» Required work: Once you find the line containing "Biochemist: What about Pro44Asp + Arg90Tyr?" in the data below, copy it and each following line exactly, up to and including the line containing "Arg87Thr with target", and nothing else.

» Extracted records:
********************
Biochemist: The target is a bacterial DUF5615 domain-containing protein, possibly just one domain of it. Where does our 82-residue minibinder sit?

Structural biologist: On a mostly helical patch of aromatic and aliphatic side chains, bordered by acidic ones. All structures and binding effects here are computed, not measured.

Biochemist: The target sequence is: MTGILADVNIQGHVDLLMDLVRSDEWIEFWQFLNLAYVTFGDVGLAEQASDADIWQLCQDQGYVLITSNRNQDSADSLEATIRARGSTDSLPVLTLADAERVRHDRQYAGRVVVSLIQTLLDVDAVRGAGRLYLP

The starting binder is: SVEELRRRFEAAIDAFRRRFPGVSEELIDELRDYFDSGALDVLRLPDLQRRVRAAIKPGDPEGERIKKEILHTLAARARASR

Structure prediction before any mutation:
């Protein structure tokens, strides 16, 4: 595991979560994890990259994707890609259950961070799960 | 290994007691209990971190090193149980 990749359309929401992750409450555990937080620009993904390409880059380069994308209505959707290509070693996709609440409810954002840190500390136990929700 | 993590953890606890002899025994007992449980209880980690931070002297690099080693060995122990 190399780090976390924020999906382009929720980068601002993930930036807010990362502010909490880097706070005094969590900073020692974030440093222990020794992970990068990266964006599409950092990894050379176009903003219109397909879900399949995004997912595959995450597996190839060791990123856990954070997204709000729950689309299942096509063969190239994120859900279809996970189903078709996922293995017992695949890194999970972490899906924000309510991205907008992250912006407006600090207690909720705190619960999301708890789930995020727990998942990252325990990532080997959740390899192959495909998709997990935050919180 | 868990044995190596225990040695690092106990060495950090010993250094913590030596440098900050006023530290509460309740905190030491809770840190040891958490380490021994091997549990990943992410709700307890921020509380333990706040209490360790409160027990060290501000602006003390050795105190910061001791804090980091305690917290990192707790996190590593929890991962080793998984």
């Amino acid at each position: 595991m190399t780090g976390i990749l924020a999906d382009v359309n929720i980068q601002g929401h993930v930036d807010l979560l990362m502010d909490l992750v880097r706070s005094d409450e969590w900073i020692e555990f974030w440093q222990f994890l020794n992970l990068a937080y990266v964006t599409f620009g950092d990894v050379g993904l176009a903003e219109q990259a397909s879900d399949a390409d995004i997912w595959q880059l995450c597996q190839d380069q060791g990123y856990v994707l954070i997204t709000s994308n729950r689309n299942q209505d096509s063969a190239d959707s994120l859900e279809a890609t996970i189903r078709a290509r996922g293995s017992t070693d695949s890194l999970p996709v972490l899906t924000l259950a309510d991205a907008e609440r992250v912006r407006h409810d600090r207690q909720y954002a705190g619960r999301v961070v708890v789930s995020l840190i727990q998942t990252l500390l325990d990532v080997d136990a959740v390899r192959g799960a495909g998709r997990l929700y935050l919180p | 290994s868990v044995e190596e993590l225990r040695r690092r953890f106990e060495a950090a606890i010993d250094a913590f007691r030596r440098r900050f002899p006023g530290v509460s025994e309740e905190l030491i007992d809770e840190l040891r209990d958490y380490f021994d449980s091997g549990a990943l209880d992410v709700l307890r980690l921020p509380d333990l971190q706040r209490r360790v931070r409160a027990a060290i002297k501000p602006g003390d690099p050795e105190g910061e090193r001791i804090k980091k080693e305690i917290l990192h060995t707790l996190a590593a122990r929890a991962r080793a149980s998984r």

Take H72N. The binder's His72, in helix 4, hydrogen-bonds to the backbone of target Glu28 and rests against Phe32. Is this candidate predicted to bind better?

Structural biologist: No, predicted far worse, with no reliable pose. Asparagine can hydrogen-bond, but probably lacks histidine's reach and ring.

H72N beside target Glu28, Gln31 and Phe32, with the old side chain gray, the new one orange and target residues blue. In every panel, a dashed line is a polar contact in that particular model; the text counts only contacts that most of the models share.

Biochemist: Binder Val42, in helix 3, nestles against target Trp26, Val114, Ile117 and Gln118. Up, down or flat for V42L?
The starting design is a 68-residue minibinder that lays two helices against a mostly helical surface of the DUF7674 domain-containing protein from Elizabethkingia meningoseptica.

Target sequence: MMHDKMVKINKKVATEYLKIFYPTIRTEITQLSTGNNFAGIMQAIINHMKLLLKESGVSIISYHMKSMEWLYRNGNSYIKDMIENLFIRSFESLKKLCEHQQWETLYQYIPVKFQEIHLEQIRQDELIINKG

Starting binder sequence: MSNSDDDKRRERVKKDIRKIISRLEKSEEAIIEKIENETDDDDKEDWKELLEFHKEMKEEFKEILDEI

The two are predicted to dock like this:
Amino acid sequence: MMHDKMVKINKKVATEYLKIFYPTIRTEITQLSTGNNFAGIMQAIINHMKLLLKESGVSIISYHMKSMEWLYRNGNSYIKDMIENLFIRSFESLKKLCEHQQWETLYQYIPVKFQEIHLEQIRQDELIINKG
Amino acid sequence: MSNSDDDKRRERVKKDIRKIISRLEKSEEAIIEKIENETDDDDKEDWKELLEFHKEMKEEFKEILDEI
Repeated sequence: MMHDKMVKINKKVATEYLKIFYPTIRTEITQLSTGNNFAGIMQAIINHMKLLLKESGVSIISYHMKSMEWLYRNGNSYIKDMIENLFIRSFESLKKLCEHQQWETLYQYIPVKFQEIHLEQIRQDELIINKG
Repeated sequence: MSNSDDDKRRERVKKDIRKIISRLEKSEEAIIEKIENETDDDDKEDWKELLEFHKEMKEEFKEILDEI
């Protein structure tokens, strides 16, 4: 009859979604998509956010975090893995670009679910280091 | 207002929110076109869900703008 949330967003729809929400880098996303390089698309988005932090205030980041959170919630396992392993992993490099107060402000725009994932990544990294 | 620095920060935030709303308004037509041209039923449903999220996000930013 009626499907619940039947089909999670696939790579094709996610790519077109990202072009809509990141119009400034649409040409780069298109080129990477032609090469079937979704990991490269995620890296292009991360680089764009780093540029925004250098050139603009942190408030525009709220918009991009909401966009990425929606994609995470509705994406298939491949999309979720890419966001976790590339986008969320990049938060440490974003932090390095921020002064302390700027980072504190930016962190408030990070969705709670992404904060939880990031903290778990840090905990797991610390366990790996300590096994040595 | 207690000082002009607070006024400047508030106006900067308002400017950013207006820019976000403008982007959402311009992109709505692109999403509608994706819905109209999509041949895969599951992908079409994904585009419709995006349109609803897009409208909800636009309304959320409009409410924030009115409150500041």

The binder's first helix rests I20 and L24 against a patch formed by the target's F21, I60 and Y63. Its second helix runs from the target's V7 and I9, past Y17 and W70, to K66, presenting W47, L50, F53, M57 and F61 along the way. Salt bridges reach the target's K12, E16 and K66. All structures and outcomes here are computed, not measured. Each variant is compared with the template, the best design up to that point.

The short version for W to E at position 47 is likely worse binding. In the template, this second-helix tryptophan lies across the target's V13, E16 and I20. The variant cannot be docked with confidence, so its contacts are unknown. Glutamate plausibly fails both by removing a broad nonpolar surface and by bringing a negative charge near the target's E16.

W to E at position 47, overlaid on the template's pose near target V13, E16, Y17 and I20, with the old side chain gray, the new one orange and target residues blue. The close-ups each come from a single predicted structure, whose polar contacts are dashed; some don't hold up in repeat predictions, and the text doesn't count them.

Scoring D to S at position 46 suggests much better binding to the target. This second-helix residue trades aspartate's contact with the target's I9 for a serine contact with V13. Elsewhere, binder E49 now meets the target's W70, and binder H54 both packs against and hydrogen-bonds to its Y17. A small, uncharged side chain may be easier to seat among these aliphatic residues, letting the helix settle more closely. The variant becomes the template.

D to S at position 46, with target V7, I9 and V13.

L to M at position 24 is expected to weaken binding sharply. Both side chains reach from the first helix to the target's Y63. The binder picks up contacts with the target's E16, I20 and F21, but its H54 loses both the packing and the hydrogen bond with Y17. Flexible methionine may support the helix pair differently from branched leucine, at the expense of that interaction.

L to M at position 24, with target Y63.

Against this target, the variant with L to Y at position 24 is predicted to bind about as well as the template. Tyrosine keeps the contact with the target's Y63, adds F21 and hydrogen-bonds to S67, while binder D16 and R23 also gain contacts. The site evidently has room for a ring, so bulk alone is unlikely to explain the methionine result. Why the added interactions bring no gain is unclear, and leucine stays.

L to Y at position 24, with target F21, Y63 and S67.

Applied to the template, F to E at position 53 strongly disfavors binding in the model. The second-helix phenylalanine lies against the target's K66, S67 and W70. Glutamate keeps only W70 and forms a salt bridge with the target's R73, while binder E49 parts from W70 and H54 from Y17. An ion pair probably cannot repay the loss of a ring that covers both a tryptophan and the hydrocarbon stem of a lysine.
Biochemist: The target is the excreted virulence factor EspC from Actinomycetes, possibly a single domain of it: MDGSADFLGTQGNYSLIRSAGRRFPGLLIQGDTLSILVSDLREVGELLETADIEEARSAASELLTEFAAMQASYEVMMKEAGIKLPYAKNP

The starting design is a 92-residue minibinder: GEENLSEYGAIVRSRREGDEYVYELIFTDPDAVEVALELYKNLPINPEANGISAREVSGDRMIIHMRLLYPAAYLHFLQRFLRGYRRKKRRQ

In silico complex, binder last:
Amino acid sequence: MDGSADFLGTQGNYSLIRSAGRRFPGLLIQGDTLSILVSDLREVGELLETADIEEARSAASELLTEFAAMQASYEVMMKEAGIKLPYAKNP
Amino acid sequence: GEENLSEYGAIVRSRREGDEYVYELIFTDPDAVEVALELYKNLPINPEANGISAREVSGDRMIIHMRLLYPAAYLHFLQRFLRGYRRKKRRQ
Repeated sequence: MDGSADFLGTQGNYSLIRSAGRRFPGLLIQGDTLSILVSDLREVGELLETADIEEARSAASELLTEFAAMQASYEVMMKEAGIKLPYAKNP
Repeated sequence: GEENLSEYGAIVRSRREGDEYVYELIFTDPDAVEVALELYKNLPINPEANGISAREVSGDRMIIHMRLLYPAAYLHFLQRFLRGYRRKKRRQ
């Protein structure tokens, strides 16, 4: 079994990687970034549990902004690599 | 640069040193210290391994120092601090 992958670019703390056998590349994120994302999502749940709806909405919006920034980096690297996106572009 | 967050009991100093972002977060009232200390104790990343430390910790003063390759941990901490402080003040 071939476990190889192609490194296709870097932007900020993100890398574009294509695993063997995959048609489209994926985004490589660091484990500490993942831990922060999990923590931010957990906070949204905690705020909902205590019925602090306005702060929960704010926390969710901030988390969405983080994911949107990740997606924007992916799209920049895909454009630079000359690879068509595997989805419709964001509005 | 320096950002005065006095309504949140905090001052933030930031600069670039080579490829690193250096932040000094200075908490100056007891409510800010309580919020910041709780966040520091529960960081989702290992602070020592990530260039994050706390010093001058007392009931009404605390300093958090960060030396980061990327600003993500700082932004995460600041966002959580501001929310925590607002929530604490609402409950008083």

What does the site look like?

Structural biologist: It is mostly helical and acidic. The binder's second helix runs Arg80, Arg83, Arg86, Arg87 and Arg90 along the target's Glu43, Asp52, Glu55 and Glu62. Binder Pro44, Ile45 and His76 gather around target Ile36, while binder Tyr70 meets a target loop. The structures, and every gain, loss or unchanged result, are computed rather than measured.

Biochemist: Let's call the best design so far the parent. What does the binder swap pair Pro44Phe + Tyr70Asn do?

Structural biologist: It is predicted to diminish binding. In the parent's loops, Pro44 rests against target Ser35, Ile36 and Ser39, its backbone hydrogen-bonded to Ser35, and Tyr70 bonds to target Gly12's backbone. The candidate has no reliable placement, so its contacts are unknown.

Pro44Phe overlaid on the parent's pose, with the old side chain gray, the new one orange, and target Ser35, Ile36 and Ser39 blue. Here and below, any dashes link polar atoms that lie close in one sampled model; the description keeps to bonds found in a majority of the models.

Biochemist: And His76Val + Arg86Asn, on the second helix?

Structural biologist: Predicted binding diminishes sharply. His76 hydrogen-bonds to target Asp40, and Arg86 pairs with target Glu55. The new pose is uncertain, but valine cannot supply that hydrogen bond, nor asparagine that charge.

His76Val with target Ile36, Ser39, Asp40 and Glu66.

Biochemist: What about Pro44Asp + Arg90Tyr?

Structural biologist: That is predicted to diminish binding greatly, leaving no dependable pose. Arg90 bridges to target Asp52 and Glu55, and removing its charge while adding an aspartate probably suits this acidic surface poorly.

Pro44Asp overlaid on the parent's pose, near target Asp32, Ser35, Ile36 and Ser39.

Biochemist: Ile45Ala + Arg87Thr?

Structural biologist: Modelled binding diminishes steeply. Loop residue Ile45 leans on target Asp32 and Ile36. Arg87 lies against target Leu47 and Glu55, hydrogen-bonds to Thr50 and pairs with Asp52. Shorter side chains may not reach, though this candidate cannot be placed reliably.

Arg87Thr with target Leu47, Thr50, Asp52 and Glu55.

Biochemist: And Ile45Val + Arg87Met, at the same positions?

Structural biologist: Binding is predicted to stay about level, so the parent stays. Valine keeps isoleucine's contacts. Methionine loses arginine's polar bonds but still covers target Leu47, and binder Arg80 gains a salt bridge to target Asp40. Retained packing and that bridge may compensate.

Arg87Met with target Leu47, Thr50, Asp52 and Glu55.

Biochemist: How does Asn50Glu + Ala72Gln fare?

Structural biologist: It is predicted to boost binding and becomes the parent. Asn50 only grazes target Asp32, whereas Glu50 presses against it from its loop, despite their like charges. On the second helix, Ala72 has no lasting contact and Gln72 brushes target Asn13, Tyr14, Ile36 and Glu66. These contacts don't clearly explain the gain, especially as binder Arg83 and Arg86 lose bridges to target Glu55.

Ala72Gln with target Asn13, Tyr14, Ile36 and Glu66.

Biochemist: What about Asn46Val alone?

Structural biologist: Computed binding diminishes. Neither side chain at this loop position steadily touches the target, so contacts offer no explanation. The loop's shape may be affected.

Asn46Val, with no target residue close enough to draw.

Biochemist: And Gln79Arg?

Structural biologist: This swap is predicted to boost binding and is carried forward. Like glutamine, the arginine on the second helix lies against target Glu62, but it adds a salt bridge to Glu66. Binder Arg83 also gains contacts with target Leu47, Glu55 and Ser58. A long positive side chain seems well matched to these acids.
********************
» Output of the exercise:
Biochemist: What about Pro44Asp + Arg90Tyr?

Structural biologist: That is predicted to diminish binding greatly, leaving no dependable pose. Arg90 bridges to target Asp52 and Glu55, and removing its charge while adding an aspartate probably suits this acidic surface poorly.

Pro44Asp overlaid on the parent's pose, near target Asp32, Ser35, Ile36 and Ser39.

Biochemist: Ile45Ala + Arg87Thr?

Structural biologist: Modelled binding diminishes steeply. Loop residue Ile45 leans on target Asp32 and Ile36. Arg87 lies against target Leu47 and Glu55, hydrogen-bonds to Thr50 and pairs with Asp52. Shorter side chains may not reach, though this candidate cannot be placed reliably.

Arg87Thr with target Leu47, Thr50, Asp52 and Glu55.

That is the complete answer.